В творчестве Кандинского немало места занимают и знаки – пасы, увиденные им как на шаманских бубнах, так и на других предметах северных народов. Познания об этих владельческих пометах первоначально Кандинский тоже получил на заседаниях Императорского общества любителей естествознания, антропологии и этнографии при Московском университете. Родовые знаки разных народов – тамги, пятна, меты, клейма, тавры, знамена в свое время подробно описал в одном из своих этнографических очерков М. Харузин. В приложении к своей статье он привел множество рисунков, на которых были изображены такие знаки собственности. Между прочим, их сбор в конце XIX века был сопряжен с немалыми трудностями, крестьяне отказывались демонстрировать перед чужаками родовые знаки. Тем не менее их коллекцию московскому исследователю все-таки удалось собрать.
В. Кандинский с юности интересовался и глубинными истоками, свойствами шаманизма.

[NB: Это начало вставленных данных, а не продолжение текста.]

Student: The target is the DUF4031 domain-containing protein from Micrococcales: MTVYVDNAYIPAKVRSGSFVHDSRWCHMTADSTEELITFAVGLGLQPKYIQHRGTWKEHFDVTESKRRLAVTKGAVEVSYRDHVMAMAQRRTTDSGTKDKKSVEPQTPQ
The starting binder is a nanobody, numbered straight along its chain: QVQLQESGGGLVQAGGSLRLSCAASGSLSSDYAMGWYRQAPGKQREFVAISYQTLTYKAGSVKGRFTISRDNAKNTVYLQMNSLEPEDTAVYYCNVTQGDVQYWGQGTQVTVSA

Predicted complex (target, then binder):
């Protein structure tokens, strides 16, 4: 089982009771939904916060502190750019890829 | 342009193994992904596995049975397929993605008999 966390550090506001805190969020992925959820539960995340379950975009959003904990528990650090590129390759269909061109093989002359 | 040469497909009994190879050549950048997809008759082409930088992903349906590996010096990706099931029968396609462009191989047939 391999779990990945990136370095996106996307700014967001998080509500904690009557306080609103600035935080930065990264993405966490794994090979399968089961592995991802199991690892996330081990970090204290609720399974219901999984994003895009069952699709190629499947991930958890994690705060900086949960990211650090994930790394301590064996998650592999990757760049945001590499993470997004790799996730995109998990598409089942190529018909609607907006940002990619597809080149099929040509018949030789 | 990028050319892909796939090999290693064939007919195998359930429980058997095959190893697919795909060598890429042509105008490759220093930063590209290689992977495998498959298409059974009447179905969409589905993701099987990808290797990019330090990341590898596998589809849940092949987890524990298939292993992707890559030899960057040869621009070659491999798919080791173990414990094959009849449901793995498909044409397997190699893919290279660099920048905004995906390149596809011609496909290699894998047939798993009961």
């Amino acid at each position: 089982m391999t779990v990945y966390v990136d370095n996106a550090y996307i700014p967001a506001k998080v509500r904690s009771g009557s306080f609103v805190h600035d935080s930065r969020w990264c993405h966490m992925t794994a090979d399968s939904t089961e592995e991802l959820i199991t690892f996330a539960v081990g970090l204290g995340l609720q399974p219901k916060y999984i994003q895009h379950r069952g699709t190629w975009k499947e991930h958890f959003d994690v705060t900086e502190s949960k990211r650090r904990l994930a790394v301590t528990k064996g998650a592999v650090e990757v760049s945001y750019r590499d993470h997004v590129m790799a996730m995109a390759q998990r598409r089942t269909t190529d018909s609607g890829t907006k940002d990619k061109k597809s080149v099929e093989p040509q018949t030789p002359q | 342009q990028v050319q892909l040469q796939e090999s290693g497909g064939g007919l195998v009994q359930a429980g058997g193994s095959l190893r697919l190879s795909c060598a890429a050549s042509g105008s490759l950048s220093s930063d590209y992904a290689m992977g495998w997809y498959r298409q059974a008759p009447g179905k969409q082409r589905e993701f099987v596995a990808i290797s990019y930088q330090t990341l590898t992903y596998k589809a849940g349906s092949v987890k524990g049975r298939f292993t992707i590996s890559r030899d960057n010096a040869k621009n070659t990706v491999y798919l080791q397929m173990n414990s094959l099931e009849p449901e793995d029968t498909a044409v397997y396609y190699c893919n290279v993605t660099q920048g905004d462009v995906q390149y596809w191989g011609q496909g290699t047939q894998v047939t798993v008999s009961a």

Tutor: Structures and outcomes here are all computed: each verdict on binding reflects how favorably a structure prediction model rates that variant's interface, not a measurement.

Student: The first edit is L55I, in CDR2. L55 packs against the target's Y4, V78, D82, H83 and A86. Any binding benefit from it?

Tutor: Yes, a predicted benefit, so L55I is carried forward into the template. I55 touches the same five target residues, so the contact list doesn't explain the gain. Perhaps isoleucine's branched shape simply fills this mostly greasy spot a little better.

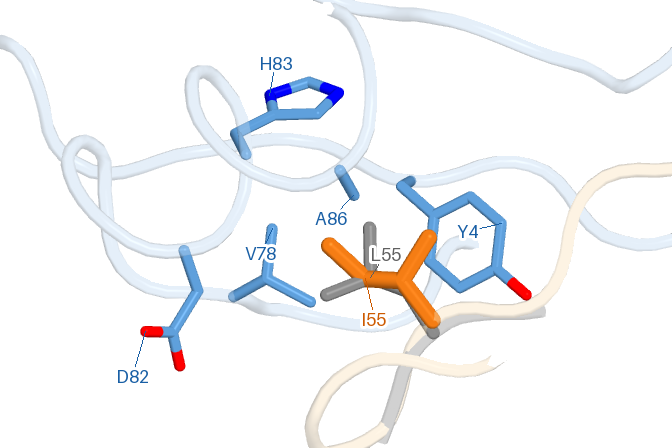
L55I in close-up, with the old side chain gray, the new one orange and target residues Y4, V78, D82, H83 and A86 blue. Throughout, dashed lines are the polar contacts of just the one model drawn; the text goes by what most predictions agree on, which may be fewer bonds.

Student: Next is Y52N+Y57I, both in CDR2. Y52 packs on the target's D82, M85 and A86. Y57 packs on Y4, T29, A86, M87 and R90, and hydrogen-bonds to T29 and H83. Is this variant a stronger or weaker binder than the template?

Например, тем, как с помощью бубна и заклинаний шаман входит в транс и что он ощущает, будучи в экстазе. И будущий художник, и его друзья-этнографы были хорошо знакомы с исследованием финского лингвиста и этнографа М. Кастрена, вышедшим в 1850 году на французском языке, в котором он приводил данные о галлюциногенных грибах, которые перед камланием употребляли шаманы. Позже на картине художника Кандинского «Последняя акварель» эти грибы предстают в своеобразном танце. По замечанию М. Керимовой, «воспоминания о студенческой Вологодской экспедиции преследовали Кандинского до конца жизни. Образы грибов в его картинах связаны с тайной инициации, шаманского путешествия, исцеления».